Wednesday, October 20, 2021
10:00 AM – 6:00 PM – Exhibit Hall Open
8:00 AM Session 3 – Electrolyzer Technologies
This session will explore the different types of electrolyzer technologies that are used to produce “green” hydrogen from water. Attendees will learn about the different technologies, as well as latest technological developments, such as in membranes, catalysts and downstream processing.
10:00 AM Session 4 – Carbon Capture Opportunities and Challenges
Hydrogen produced from natural gas via traditional means — such as steam-methane reforming or autothermal reforming — can still provide a clean source of fuel (“blue” hydrogen) when the carbon emissions are captured and stored. This session will discuss the various industrial carbon-capture techniques and how “blue” hydrogen can present a cost-effective solution in many applications and serve as a bridge to a fully “green” hydrogen economy.
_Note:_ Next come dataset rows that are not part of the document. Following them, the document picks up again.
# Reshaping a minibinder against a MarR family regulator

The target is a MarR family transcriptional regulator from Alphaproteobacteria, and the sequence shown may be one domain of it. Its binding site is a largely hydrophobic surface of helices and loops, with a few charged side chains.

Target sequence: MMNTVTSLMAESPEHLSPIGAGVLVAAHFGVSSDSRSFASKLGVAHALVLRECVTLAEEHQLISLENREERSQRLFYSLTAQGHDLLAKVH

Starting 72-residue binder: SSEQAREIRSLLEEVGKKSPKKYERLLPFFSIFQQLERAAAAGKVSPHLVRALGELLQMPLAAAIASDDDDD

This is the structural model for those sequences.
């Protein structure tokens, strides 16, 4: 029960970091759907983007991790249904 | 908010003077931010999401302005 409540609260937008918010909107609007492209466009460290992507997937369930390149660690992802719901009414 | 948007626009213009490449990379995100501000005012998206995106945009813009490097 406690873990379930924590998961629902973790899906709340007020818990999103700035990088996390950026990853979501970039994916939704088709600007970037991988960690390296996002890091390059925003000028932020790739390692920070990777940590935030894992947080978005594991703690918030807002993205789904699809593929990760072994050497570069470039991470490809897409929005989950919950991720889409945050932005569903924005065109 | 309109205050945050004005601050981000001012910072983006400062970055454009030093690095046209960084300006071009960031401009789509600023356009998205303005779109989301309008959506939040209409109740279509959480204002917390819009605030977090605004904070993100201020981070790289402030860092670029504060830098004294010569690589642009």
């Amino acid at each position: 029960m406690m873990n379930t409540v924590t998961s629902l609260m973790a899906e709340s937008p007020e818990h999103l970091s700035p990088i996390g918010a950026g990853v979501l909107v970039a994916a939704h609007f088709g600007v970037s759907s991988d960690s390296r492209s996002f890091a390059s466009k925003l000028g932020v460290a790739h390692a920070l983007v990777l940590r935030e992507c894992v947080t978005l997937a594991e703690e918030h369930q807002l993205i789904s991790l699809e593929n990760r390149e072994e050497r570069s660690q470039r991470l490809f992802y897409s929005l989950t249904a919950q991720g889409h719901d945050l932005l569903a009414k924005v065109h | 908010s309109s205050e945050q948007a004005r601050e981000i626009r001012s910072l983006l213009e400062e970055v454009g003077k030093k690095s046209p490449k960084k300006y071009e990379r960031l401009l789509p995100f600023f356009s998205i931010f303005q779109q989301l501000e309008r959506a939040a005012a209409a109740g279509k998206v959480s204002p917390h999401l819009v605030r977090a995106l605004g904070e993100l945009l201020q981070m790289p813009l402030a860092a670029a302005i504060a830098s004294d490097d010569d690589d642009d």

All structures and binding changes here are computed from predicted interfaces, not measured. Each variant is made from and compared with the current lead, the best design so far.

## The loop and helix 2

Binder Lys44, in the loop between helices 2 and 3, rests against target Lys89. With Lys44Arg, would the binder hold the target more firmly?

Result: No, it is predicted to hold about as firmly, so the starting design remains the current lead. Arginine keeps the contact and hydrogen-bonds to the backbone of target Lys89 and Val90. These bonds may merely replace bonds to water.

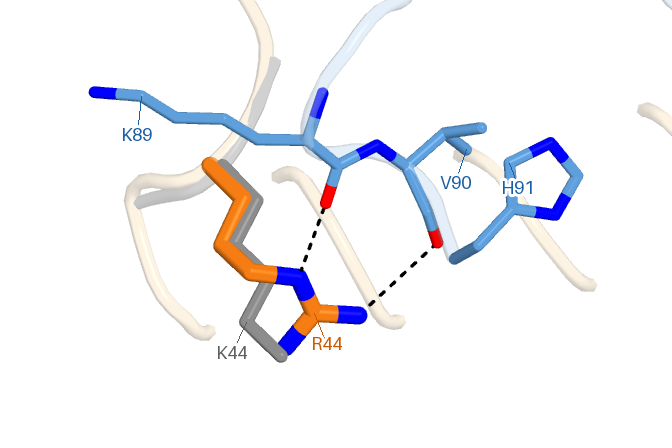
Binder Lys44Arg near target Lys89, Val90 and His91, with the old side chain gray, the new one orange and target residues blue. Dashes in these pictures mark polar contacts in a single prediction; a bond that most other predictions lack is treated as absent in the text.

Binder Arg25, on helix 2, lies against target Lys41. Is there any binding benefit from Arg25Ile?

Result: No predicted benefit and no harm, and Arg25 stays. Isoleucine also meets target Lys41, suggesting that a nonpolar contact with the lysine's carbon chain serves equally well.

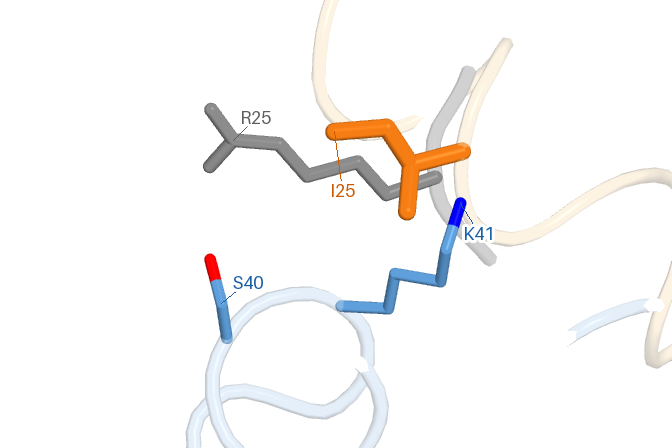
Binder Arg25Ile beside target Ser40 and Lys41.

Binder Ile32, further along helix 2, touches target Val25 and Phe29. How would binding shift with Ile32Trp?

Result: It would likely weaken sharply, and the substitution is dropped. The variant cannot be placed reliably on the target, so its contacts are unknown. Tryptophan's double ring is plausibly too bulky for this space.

1:00 PM Session 5 – Water Usage Concerns and Solutions
Large-scale electrolysis projects must not only ensure a reliable source of water, but also confirm that the feed stream is free of contaminants that could hamper the electrochemical process. This session will discuss water-related topics and provide best practices for water usage in electrolysis projects.
3:00 PM Vendor Showcase
Thursday, October 21, 2021
8:30 AM Session 6 – Handling, Storage and Transportation
Hydrogen’s unique qualities mean that it can present logistical and safety challenges that must be overcome to reach widespread adoption in the energy sector. This session will explore ways the industry can address such challenges, including metal embrittlement, flammability and leakage.